Pelo raciocínio lógico, podemos perfeitamente deduzir para onde caminha a humanidade. Pero Vaz Caminha, ao descrever ao rei o que encontraram os portugueses na Terra Nova, disse que realmente existia o paraíso descrito pela bíblia, e que ela estava nessas terras. Hoje podemos ver que “paraíso” temos. Diz-nos a razão que tudo tem seu limite. A população mundial cresce sem parar; até na China que limitou a procriação de um filho por casal. A tecnologia médica trabalha para prolongar a vida das pessoas. Agora estão no caminho de mais produção de humanos pela clonagem de células tronco. As fábricas de automóveis produzem veículos mas não fabricam estradas e ruas. E vai por ai.
Tudo tem limite. A população cresce sem parar e o planeta é o mesmo. O câncer em um corpo tem progresso, desenvolvimento, e sabemos onde o corpo vai parar. Nada neste mundo vai sem parar.

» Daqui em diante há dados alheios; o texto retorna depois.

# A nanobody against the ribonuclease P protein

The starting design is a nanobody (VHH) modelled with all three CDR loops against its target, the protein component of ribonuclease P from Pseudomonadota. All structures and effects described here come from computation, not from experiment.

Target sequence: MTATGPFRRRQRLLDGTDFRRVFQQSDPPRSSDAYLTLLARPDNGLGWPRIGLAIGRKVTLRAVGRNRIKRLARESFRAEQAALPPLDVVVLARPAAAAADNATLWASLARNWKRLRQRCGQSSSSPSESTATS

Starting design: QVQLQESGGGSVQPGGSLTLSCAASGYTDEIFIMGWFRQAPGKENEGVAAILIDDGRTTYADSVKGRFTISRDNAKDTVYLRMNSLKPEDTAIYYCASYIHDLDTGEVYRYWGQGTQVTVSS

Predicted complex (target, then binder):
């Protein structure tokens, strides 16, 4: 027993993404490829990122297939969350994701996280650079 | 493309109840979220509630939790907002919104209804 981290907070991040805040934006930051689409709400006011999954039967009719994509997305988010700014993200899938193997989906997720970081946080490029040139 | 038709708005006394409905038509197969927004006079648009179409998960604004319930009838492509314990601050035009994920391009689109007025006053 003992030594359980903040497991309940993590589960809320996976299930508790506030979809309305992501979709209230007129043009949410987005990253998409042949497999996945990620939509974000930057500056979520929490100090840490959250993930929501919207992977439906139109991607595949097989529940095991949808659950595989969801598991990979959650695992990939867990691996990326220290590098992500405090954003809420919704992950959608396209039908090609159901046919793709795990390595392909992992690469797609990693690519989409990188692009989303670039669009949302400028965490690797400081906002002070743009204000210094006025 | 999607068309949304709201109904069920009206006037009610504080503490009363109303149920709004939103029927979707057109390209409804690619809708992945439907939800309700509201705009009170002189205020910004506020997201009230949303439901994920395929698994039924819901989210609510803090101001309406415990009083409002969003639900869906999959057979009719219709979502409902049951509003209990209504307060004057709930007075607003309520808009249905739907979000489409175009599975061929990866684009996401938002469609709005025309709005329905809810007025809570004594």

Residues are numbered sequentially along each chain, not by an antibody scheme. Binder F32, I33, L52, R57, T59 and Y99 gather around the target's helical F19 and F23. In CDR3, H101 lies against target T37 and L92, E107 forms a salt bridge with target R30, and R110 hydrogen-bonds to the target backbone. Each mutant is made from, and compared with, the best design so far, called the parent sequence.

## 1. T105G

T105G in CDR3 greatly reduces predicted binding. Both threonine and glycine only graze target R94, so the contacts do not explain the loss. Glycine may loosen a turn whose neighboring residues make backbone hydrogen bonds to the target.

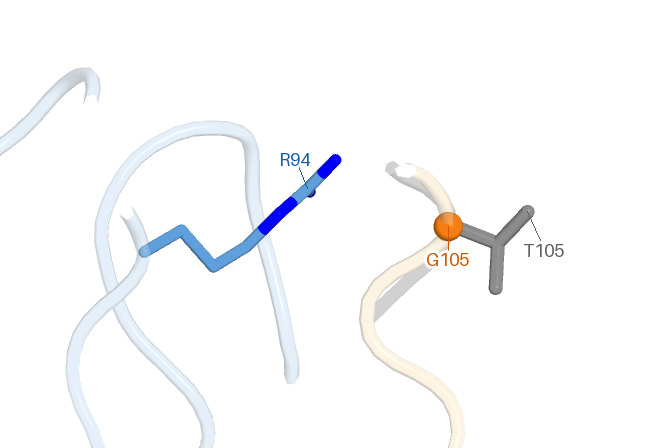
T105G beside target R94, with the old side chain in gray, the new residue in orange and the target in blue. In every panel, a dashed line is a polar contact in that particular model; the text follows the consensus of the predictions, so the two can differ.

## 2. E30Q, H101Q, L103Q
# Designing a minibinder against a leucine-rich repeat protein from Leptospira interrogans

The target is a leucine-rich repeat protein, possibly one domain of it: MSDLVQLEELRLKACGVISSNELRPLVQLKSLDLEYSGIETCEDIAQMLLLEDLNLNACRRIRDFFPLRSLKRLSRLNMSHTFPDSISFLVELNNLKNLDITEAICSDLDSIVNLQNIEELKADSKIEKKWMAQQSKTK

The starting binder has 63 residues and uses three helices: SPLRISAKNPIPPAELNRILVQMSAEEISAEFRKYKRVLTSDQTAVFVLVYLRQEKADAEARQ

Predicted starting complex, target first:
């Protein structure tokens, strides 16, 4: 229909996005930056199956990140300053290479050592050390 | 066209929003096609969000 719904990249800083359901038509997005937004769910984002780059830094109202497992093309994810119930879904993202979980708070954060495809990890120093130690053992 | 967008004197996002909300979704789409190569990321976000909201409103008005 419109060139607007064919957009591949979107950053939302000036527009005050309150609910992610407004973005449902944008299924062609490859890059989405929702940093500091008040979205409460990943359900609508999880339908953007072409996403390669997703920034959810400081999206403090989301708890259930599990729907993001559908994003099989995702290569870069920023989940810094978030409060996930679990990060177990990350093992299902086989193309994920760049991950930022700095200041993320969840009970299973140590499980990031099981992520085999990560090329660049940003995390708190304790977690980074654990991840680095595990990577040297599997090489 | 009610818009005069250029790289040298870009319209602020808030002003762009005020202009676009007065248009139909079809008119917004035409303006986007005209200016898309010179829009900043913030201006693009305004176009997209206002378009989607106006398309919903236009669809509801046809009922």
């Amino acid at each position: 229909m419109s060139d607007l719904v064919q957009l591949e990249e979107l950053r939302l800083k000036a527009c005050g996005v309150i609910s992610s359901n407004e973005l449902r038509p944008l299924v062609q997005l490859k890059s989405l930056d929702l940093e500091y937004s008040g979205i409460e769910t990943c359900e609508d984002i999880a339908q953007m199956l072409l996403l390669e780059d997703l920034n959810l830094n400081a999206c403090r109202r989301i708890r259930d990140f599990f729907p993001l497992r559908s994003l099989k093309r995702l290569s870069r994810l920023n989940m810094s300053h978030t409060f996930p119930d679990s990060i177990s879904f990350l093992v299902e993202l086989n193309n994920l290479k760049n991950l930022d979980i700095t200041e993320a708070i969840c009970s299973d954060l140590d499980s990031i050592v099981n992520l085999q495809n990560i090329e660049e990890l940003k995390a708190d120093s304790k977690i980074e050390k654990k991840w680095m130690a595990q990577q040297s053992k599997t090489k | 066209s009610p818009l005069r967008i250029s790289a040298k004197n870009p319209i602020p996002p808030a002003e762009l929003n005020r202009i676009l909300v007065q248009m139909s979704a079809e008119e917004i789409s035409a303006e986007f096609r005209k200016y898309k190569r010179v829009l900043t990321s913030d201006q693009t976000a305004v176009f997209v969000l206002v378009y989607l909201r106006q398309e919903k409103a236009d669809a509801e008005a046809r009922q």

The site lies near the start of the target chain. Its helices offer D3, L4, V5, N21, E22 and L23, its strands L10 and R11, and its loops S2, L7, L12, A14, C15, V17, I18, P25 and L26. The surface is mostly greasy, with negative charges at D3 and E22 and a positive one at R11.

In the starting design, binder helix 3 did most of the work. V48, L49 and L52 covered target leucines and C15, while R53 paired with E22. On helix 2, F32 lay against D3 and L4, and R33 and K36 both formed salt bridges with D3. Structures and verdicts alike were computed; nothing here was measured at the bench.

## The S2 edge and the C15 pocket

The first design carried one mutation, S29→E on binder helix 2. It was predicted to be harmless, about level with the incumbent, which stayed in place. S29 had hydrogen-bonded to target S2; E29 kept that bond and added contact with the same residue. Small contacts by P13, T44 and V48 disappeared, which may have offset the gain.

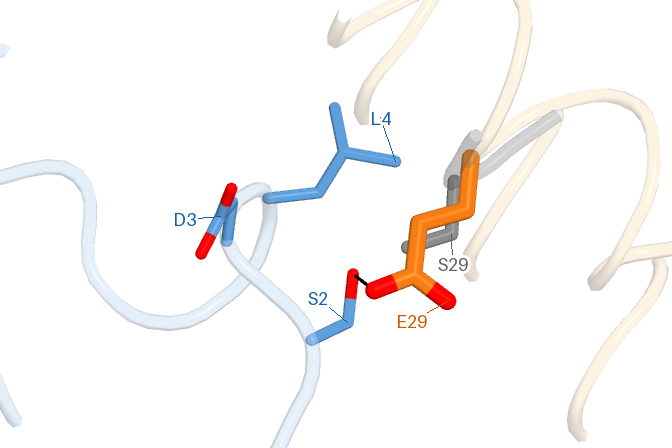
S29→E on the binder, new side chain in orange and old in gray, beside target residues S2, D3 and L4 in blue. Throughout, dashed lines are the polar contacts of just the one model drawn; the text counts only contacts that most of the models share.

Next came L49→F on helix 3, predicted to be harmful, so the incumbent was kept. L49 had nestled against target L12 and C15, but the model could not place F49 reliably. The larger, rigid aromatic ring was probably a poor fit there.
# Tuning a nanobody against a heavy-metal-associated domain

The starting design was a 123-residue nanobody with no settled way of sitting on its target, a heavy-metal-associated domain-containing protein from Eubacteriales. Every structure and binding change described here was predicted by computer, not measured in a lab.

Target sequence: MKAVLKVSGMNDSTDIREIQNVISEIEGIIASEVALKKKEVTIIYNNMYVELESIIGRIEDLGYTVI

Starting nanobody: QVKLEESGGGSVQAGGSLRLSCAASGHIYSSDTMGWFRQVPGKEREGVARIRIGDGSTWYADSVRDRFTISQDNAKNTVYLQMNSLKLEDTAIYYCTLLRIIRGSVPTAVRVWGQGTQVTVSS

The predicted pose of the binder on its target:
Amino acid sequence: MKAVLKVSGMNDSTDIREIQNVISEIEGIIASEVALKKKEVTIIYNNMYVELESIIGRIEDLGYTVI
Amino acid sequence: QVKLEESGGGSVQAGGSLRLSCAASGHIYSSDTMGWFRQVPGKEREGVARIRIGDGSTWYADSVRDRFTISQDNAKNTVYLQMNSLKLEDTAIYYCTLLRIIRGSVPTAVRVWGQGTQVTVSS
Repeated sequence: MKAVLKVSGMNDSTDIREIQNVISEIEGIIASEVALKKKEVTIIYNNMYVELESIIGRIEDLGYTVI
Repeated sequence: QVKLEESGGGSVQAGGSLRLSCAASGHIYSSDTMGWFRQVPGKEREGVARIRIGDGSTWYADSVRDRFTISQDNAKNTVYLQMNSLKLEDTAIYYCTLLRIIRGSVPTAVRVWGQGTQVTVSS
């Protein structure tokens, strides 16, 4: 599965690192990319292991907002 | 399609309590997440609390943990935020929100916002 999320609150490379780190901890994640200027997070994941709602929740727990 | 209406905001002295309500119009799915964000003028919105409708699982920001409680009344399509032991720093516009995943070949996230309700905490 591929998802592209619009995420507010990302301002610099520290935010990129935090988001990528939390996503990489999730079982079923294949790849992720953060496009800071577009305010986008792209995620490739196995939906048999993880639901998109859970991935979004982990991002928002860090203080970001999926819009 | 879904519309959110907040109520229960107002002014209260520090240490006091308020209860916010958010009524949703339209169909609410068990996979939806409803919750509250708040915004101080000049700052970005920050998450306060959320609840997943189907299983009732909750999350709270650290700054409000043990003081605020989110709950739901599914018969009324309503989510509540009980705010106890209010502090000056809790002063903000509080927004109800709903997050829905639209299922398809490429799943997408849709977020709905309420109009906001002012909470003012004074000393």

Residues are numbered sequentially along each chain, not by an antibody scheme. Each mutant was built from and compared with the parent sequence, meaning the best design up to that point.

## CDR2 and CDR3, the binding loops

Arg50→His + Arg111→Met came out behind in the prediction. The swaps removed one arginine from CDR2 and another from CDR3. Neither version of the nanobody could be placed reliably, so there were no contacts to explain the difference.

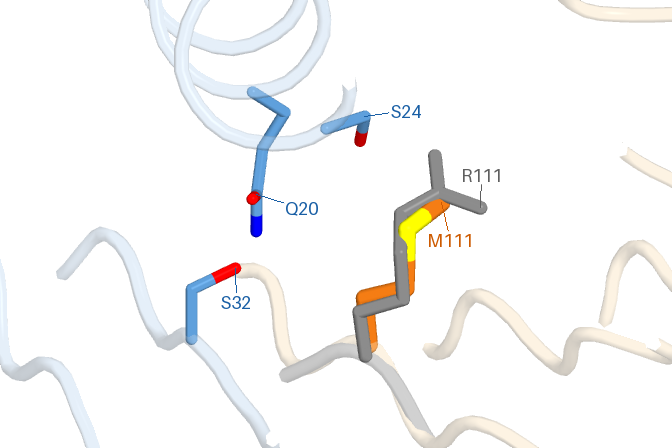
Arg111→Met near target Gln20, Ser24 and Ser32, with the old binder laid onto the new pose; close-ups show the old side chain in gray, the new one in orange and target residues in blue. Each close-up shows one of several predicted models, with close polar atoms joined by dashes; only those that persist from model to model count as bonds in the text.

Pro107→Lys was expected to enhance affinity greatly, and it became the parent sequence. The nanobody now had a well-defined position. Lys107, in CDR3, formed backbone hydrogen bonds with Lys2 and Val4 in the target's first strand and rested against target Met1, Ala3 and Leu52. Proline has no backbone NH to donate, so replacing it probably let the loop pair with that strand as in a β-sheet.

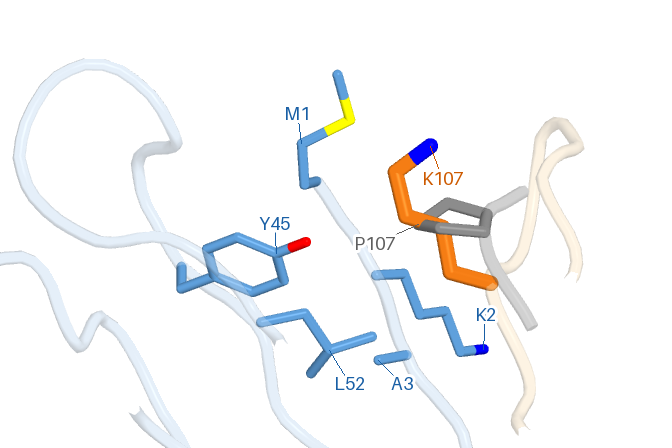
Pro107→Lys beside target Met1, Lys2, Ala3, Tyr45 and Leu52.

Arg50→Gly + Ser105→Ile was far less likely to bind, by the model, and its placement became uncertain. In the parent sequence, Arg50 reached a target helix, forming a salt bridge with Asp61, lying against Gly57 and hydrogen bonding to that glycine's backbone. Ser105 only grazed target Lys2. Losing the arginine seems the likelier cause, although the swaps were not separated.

Nossa posição no caso se baseia na vivência de 80 anos, no decorrer da qual sempre observamos, obtivemos informações, lemos, raciocinamos para afinal deduzir que a civilização está corroendo nosso ambiente. Além do exercício profissional e social a que fomos levados pela cultura, passei vinte anos no ambiente rural, em contato com a natureza. Observando e raciocinando. Nossa dedicação ao ambientalismo não é gratuita. É um sentimento de consciência da espécie a que pertencemos. Ao sentir o perigo iminente, pegamos a lanterna vermelha e ficamos todos os dias e noites acenando para a humanidade, como a alerta-la do perigo que estamos enxergando. 

Um fator que impede a muitas pessoas de enxergar a lógico dos tempo atuais é a cultura. Somos criados, desde pequenos, com as condicionantes da cultura. A língua, por exemplo, é um marco importante dessa cultura. A religião, os costumes, os modos, a ética, a lei, as instituições, a roupa, etc. são ferramentas que nos enformam (pôr na forma). Para um raciocínio livre, temos que nos libertar dessas condicionantes.

Parece-nos que ante uma possibilidade de extermínio da humanidade, por questão de segurança e inteligência devemos tomar todas as providências para evitar a catástrofe. É um assunto que não pode vacilar. Está em jogo a vida animada do planeta. O que ainda incute dúvida em alguns espíritos, é a decorrência relativamente normal diária, sazonal e os procedimentos usuais da civilização. Não se apegou ainda na mente humana que os efeitos de nossos atos iníquos demandam um interregno relativamente longo. Uma estrutura que suporta 2.354 gramas, só desmoronará quando lhe for acrescentado o último grama. Nem antes nem depois. Vamos esperar que o ato limite, precipitante da hecatombe, ocorra?  Raciocínio se destina a prever um fato.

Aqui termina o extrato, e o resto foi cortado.